= Clinton Rosette =

American journalist

Clinton E. Rosette (c. April 1850 – July 24, 1909) was a prominent citizen of DeKalb, Illinois, during the 19th century. Rosette was closely associated with well-known men from the same city, such as Isaac Ellwood. He was the first editor of the newspaper in DeKalb, the Daily Chronicle, a newspaper whose first publisher was barbed wire inventor Joseph Glidden. Today, a middle school bears his name.

==Early life==
Rosette was born about April 1850 in Paw Paw Township, Illinois, in southwestern DeKalb County. He was the son of William E. Rosette and Elizabeth Breese, the sixth of ten children. Clinton married Alfaretta C. LaClaire in DeKalb Co., Illinois on December 24, 1873. In 1875, he and Alfaretta moved to DeKalb.

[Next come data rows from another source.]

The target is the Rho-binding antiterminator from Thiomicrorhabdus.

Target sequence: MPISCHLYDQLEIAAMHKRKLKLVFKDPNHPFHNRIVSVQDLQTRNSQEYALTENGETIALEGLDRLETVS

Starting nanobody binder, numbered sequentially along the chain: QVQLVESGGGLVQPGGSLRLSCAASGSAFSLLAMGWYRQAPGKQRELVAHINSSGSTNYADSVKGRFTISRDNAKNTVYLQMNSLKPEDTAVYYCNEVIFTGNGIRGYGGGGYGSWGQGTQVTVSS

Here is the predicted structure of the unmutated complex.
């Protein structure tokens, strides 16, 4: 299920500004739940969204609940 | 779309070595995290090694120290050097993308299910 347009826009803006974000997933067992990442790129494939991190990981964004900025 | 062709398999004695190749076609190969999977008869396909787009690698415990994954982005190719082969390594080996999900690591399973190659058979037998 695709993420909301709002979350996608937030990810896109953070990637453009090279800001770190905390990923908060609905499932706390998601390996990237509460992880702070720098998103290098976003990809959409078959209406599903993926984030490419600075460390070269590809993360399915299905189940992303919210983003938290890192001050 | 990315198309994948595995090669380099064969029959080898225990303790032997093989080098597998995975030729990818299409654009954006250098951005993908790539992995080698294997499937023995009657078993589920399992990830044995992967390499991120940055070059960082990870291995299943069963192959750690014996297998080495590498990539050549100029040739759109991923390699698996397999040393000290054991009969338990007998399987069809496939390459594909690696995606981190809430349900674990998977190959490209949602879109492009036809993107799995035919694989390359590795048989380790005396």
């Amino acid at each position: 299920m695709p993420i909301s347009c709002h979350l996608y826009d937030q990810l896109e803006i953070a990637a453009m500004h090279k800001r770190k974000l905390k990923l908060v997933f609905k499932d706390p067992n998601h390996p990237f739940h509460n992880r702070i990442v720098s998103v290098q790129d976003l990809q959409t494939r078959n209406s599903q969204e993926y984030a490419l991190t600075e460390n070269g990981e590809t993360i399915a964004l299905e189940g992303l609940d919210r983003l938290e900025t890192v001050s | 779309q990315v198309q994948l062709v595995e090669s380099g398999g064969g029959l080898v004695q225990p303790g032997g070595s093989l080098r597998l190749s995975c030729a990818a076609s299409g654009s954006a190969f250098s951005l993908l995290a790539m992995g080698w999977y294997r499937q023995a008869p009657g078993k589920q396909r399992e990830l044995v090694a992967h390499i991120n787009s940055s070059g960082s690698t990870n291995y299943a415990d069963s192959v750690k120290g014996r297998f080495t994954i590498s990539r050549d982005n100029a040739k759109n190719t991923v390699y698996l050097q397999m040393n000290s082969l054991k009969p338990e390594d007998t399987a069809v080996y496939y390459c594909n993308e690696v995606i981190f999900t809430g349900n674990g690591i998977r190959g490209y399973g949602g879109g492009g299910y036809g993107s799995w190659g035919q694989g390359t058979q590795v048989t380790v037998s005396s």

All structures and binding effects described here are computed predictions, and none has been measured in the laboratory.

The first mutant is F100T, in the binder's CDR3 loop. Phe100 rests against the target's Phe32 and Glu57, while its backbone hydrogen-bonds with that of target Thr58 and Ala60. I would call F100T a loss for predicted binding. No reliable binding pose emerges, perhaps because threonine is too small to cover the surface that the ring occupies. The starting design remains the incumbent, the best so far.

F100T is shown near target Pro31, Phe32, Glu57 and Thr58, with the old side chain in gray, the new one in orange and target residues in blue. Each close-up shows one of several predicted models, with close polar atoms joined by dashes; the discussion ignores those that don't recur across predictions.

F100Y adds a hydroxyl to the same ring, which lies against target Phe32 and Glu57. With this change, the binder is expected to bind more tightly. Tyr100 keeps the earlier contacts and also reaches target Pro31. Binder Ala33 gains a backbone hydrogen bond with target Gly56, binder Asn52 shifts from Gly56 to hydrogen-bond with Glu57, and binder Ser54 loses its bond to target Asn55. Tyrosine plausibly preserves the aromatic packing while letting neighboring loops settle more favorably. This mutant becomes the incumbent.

Once there they ran a small private school until 1879 or 1880. They had no children.

==The newspaper==
In March 1879 Clinton Rosette took the helm of the new DeKalb newspaper, the Daily Chronicle, as the founding editor. In the paper's early years publisher D.W. Tyrrell sold the Chronicle to Joseph F. Glidden. Glidden, a barbed wire entrepreneur and farmer by trade, ran the paper with Rosette until October 1906, when Glidden died. After Glidden's death, Rosette assumed ownership of the J.F. Glidden Publishing Co. The paper became well known during its first three decades as a bastion of Democratic journalism. Its earliest slogan was "Democratic in all Things and Under all Circumstances." The publishing company was sold yet again in January 1909 to Edward J. Raymond and Frank W. Greenway, mostly because of Rosette's failing health.

==Death==
Rosette died of Bright's disease on July 24, 1909, scarcely six months after selling the newspaper and publishing company to Greenway and Raymond. He was buried and is still interred at DeKalb's Fairview Cemetery.